Smaller African startups will not be exempt from this valuation rout, both. For example, Egyptian social commerce platform Brimore had its valuation slashed by as a lot as 50% in response to sources acquainted with the corporate’s financials. In October, we reported on Nigerian genomics startup 54gene, which not solely noticed its valuation trimmed from $170 million to $50 million but additionally closed the down spherical with buyers requesting a 4x liquidation choice.
It’s not clear if Chipper Money will keep this valuation in its subsequent priced spherical seeing as its lead investor FTX is at present bankrupt. In accordance with FT, the four-year-old fintech was one in every of over 450 investments Sam Bankman-Fried wished to supply as collateral in an try to lift cash for the FTX group, which incorporates 10 holding corporations reminiscent of Alameda Analysis, FTX Ventures, FTX Buying and selling, Maclaurin Investments and Clifton Bay Investments (the arm used to spend money on Chipper Money.)
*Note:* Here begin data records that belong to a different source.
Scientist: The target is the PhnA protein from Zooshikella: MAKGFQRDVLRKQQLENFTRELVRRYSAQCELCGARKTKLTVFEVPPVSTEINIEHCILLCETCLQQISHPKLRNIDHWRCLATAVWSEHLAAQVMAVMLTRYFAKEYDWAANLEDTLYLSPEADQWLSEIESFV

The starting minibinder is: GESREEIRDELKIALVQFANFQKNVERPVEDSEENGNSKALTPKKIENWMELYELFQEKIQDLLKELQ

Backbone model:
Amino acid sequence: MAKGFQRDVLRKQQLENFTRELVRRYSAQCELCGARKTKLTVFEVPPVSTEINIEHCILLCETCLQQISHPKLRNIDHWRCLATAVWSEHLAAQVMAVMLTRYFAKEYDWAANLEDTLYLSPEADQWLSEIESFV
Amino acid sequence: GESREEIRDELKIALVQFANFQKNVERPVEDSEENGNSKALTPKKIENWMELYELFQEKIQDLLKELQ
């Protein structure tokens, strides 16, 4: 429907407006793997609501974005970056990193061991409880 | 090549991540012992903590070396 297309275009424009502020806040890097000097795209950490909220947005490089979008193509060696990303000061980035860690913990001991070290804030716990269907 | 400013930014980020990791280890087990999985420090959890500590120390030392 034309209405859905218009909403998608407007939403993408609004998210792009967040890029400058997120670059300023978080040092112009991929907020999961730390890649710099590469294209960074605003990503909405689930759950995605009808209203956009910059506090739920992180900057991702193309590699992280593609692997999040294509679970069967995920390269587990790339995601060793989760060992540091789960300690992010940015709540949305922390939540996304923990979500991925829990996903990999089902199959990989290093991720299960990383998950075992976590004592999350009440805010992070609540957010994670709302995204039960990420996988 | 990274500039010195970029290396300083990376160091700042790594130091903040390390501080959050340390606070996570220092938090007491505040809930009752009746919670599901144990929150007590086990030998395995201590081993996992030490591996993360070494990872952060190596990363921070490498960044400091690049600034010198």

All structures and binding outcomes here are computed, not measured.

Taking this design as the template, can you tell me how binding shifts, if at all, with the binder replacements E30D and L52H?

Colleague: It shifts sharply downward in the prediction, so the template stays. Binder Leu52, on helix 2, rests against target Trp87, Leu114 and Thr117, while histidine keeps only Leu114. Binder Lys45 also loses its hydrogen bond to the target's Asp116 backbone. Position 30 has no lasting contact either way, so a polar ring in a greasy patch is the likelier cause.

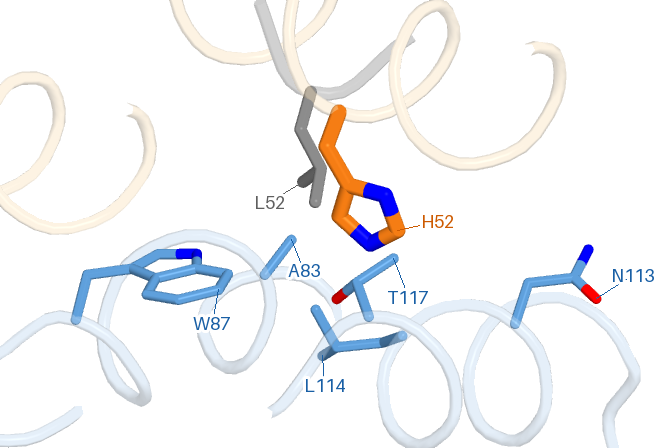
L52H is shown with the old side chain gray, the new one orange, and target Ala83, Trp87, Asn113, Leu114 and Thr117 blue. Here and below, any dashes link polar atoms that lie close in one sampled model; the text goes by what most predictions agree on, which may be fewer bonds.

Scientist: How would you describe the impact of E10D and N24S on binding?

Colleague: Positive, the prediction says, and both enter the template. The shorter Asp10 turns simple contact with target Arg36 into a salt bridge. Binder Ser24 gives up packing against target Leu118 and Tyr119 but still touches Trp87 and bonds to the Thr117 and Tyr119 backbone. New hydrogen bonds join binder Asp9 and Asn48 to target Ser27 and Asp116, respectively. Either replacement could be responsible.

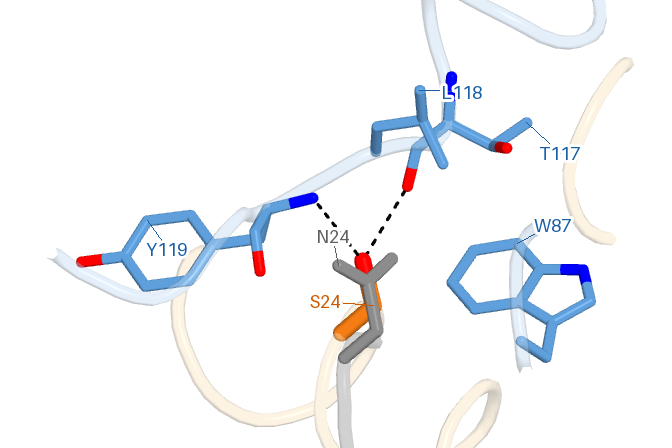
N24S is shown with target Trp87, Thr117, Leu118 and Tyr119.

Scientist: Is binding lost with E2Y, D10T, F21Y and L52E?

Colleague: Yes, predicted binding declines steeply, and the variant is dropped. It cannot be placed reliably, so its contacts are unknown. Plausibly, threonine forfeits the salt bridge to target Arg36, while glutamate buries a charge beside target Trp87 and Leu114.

Different African startups on the checklist embrace: OVEX, a South African digital asset trade and OTC buying and selling desk ($5 million from FTX at a $122 million valuation); Kenya-based cost automation and settlement firm AZA Finance ($25 million promissory observe/mortgage); African cellular cash unicorn Wave ($10 million in fairness); South African crypto trade platform VALR ($4 million fairness); Nigerian crypto trade startup Bitnob ($500,000 from FTX at a $20 million valuation); Nestcoin, a Nigerian web3 platform whose property obtained caught on SBF’s bankrupt crypto trade platform ($250,000 fairness from FTX at a $30 million valuation), and Congolese-based web3 startup Jambo ($500,000 in tokens).
There have been whispers that a few of FTX’s and Alameda’s portfolio corporations didn’t obtain the total quantity of investments said within the financials on account of FTX’s insolvency. If Chipper Money falls into that class, it’s not onerous to see why it might have laid off workers with a purpose to protect runway as the corporate claims to not have been uncovered to FTX’s collapse, in response to two individuals acquainted with the corporate’s dealings with the bankrupt trade.
Chipper Money was based in 2018 to supply a no-fee peer-to-peer cross-border cost service for Africans. In accordance with the corporate, its platform is utilized by over 5 million clients throughout Ghana, Uganda, Nigeria, Tanzania, Rwanda, South Africa and Kenya — and extra not too long ago, the U.S. and U.Ok the place the FTX-backed startup expanded this 12 months to facilitate peer-to-peer cash motion from each international locations to pick out areas in Africa. Final month, the African cross-border cost app introduced that it could purchase Zambian fintech firm Zoona in a bid to increase into the Southern African nation.
The platform, which affords P2P transactions, crypto, shares and digital playing cards, has seen its gross income rise 21x from $8 million in Q1 2021 to about $169 million in Q1 2022 and its TPV enhance 8x from $213 million to $1.65 billion inside the similar quarters, in response to financials seen by TechCrunch.